Source data Start Marker

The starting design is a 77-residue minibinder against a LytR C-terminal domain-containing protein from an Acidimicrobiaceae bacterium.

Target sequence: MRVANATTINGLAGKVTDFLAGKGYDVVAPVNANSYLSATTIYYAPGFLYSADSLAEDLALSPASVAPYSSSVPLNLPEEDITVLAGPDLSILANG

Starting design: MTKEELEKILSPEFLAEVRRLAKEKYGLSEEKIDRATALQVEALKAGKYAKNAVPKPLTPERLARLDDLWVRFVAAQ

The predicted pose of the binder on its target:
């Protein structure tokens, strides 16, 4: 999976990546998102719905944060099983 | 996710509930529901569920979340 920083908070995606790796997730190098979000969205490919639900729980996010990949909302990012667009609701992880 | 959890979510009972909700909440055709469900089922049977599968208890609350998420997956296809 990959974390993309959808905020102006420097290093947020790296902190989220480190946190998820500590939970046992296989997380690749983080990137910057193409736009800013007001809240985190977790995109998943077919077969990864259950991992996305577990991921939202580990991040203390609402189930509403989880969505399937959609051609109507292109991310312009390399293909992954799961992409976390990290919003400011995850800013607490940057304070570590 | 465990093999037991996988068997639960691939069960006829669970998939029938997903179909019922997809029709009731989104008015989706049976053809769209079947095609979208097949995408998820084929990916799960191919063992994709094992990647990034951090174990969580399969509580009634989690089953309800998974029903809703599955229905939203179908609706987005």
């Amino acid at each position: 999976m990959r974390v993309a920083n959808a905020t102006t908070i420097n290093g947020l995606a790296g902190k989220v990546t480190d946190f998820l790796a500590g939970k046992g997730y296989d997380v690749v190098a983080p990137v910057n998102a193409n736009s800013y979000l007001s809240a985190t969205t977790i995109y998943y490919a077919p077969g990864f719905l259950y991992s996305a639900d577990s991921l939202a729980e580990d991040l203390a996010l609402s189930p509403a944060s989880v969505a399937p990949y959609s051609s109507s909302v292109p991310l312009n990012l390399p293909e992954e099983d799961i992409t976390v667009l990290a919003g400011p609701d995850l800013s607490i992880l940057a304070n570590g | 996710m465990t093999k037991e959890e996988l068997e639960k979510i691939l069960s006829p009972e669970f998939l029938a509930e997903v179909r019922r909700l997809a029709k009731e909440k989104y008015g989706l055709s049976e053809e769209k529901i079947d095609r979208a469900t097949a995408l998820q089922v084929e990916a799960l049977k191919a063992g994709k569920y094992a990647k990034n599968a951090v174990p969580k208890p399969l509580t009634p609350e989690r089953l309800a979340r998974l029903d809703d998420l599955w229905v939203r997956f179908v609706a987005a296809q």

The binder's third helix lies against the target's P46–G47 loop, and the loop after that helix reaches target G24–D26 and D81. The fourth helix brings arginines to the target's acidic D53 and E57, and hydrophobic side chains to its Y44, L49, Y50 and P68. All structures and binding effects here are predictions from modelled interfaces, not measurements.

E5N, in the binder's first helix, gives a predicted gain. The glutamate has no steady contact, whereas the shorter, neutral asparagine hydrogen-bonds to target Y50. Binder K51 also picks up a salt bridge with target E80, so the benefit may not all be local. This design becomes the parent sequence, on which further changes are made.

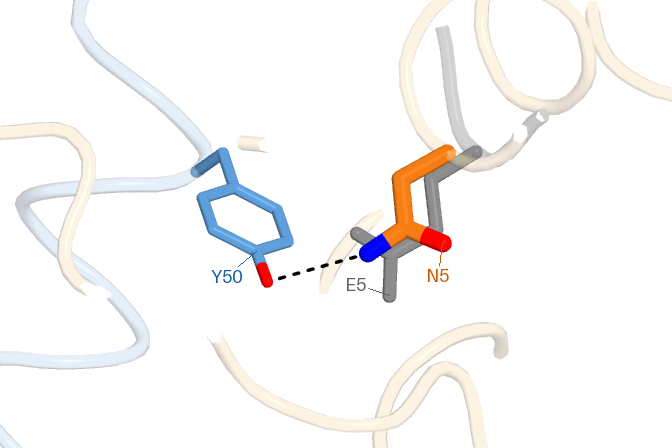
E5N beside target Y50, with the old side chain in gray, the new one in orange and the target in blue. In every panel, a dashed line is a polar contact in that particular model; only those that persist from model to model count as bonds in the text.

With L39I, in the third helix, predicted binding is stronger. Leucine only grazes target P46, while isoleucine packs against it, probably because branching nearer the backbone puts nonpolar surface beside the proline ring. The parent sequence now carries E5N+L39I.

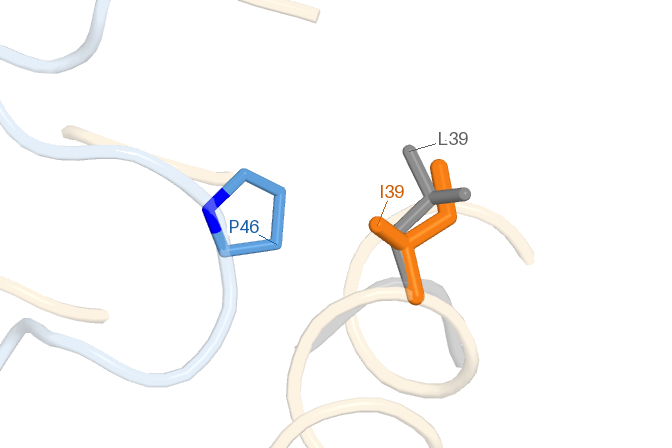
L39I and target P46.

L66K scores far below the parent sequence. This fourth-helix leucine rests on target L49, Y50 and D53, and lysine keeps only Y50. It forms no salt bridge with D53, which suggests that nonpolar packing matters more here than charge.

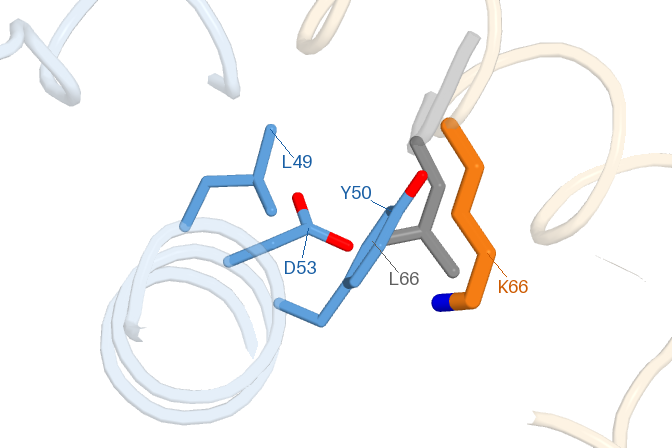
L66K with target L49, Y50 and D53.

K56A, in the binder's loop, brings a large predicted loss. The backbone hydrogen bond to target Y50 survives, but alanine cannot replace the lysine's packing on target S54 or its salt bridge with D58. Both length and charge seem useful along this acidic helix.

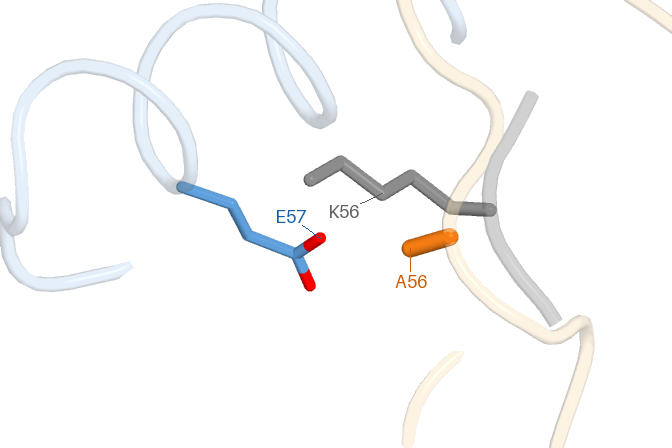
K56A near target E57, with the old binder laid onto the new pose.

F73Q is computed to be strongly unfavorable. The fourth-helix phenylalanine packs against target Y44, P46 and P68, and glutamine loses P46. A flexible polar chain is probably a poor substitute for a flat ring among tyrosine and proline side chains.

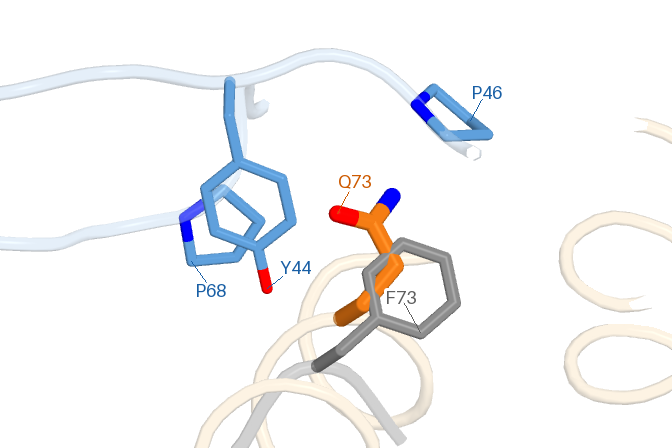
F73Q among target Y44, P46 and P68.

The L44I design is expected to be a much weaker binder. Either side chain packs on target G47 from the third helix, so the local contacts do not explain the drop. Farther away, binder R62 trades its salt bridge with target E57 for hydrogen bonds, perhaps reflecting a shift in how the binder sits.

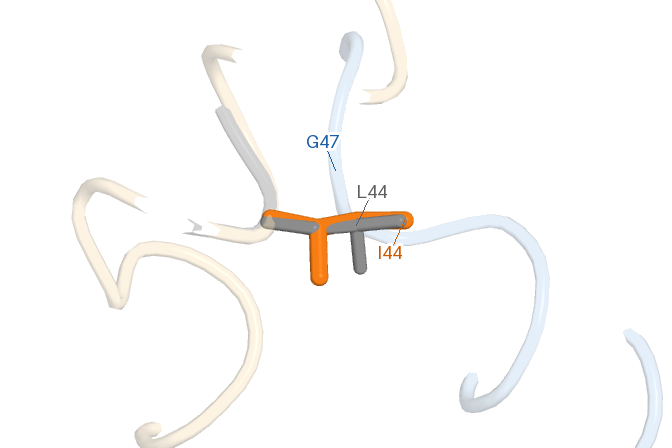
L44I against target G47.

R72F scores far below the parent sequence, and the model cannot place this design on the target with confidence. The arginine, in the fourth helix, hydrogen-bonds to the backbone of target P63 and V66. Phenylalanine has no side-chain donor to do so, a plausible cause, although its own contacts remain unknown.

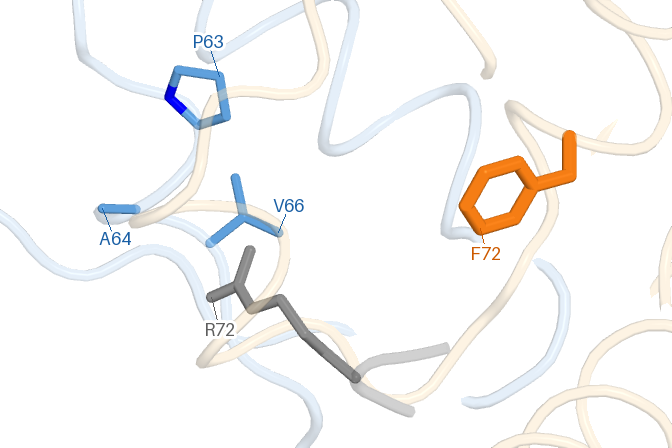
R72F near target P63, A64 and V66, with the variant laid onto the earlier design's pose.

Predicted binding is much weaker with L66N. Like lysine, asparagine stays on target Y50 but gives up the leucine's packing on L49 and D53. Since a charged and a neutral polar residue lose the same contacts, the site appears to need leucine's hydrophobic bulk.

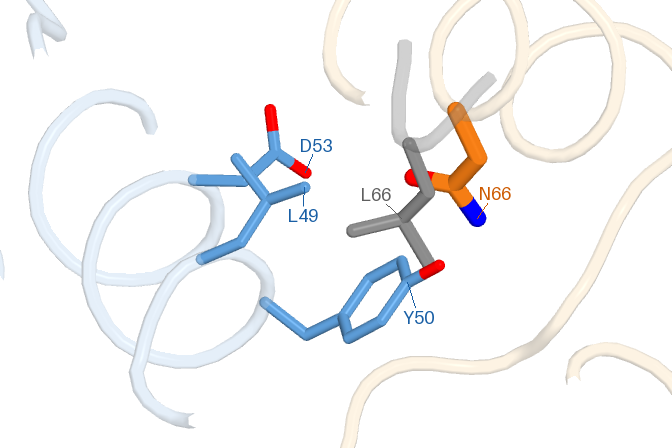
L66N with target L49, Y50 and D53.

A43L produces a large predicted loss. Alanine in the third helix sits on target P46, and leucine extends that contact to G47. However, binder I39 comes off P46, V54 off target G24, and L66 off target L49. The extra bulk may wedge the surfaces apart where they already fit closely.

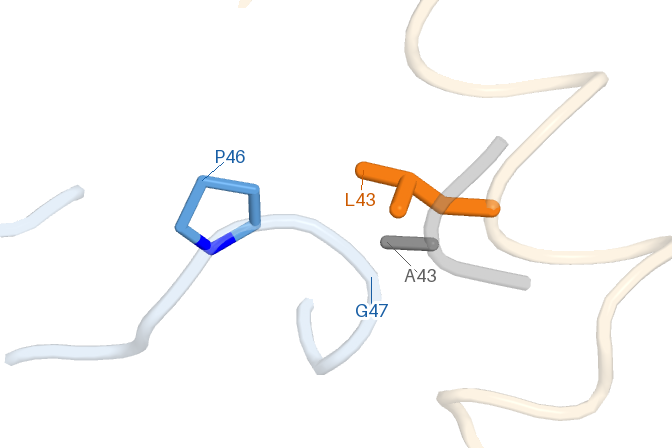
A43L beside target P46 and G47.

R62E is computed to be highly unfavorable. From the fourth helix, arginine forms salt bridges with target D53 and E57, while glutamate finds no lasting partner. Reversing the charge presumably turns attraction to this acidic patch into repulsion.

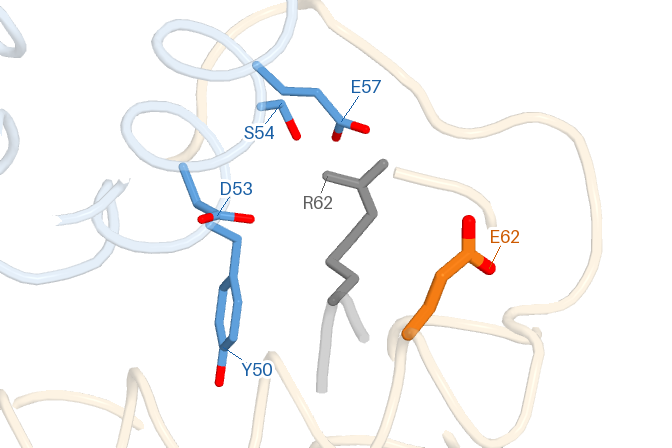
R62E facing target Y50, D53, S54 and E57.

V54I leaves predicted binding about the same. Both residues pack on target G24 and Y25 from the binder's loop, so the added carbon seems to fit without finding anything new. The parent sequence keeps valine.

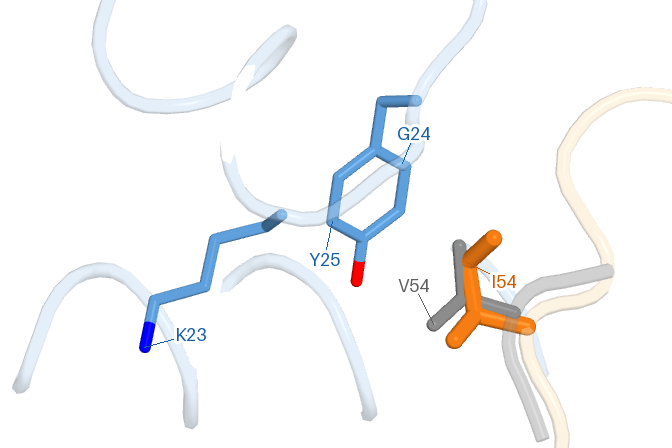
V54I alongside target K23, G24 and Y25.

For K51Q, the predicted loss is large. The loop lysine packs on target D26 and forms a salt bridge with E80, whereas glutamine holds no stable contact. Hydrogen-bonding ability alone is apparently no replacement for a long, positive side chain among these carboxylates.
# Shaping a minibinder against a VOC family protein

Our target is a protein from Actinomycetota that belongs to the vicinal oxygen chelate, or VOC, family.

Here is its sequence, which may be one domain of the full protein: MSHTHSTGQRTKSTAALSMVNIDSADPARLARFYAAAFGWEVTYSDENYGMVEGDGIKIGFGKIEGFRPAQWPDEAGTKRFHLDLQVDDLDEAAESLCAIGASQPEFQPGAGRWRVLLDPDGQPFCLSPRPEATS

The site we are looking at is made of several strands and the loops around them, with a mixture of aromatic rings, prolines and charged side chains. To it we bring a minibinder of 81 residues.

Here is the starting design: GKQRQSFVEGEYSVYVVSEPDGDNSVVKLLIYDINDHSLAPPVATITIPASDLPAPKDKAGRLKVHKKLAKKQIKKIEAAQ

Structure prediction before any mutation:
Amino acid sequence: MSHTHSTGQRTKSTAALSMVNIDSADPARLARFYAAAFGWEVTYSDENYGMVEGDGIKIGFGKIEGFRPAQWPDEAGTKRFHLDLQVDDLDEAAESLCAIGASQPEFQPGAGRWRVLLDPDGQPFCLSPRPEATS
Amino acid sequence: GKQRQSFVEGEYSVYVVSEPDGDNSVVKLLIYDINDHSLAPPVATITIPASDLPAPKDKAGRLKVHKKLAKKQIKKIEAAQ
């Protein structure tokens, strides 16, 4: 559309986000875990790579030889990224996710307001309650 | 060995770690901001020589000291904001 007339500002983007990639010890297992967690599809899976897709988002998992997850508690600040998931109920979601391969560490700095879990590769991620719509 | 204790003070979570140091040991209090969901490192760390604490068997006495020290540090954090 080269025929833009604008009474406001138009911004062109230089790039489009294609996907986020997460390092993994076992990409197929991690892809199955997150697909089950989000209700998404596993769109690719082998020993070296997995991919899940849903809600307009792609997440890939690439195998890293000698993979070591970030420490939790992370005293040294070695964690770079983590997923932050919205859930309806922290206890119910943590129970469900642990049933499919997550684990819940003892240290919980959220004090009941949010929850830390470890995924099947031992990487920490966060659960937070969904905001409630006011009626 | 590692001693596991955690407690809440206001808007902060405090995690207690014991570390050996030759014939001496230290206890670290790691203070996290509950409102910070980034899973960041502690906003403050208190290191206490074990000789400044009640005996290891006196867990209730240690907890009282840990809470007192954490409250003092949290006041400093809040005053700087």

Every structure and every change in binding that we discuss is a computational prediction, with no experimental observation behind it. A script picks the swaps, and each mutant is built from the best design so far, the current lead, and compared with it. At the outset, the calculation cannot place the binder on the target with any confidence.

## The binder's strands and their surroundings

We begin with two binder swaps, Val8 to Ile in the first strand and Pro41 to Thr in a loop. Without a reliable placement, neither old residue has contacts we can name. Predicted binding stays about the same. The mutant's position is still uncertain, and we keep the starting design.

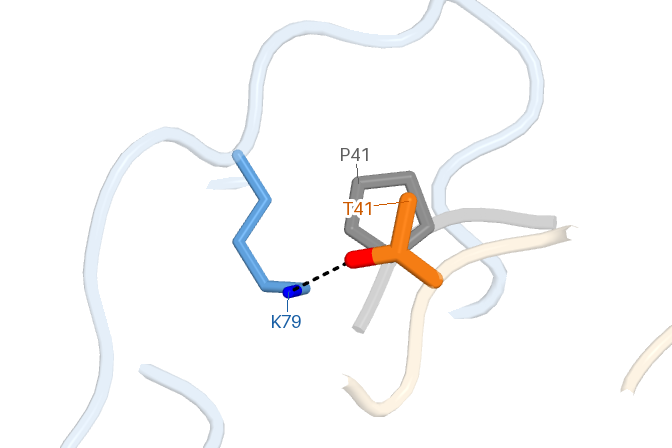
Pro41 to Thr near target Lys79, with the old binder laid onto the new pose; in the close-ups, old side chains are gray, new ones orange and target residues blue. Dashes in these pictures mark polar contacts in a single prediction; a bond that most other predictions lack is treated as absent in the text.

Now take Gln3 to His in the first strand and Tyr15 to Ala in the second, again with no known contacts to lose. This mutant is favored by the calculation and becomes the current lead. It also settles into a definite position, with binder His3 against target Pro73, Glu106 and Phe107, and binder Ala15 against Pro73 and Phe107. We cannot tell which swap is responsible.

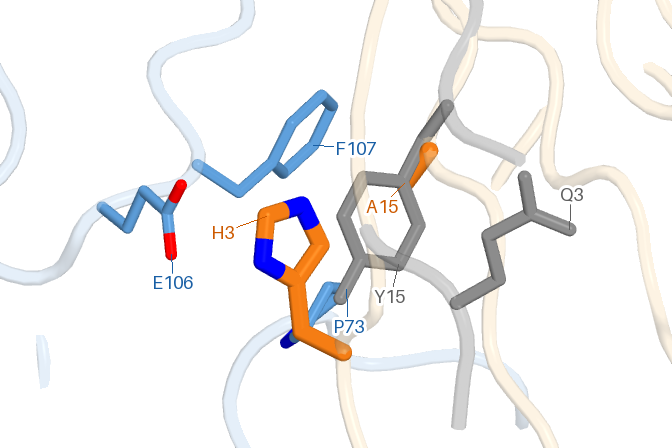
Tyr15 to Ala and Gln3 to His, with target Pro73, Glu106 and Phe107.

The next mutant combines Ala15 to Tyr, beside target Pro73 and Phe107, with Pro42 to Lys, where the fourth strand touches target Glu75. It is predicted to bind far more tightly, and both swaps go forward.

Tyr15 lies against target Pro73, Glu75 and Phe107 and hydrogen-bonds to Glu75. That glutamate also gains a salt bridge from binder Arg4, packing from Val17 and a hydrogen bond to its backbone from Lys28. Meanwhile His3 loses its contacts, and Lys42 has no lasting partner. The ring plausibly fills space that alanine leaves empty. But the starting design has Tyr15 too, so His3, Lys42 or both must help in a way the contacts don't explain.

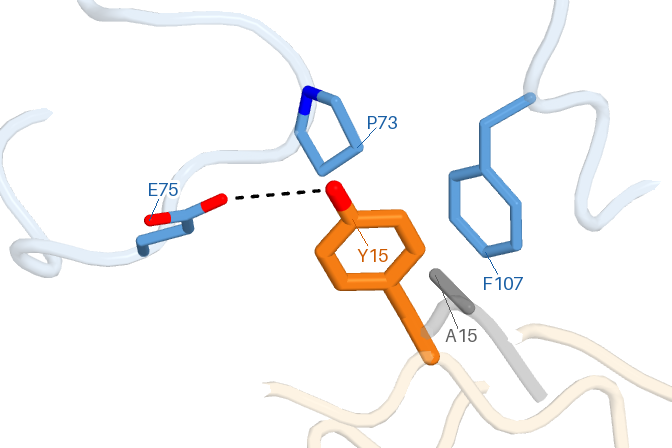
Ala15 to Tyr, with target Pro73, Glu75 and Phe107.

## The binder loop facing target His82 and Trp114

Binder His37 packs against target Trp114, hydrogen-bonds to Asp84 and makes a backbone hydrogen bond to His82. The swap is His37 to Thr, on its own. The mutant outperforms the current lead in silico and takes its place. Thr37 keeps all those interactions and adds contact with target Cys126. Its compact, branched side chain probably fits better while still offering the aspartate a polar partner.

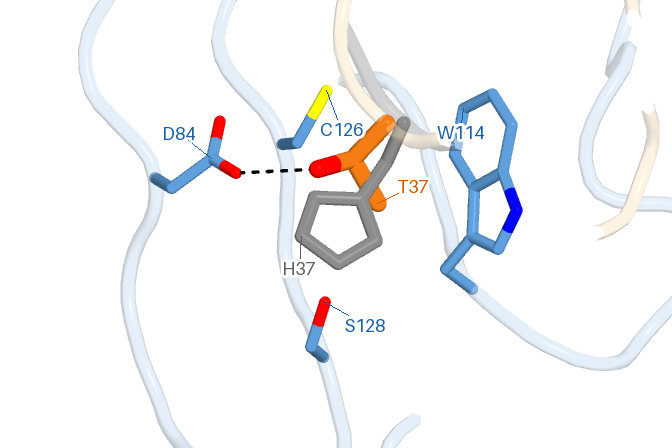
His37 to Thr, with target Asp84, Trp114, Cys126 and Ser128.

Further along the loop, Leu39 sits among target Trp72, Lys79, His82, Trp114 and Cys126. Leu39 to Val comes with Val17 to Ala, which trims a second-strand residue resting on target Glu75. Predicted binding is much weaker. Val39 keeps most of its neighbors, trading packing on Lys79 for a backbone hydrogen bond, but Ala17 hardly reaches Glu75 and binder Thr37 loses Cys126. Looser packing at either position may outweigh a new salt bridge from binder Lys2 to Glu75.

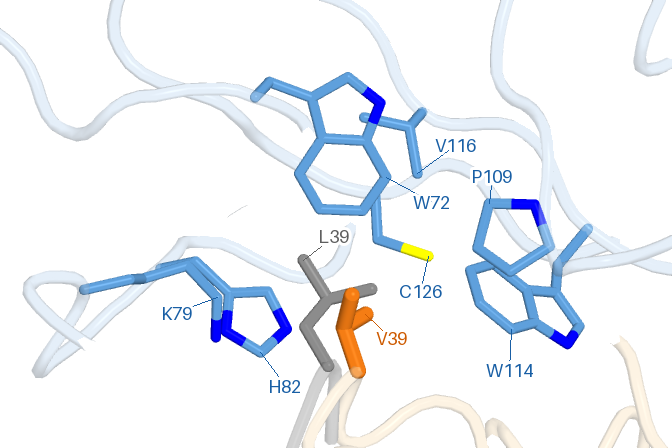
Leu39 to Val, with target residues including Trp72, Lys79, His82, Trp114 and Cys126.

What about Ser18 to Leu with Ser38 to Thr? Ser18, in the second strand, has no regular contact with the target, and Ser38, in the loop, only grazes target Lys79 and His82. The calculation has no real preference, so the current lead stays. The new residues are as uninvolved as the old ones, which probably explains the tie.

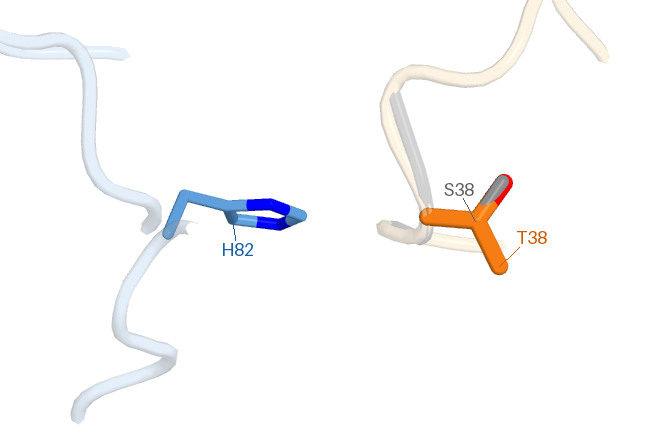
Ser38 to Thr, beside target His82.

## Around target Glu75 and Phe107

Source data End Marker

• Problem to work on: Among the entries above, how many lines hold the string "large"? Answer with the number only.

• Written solution: 3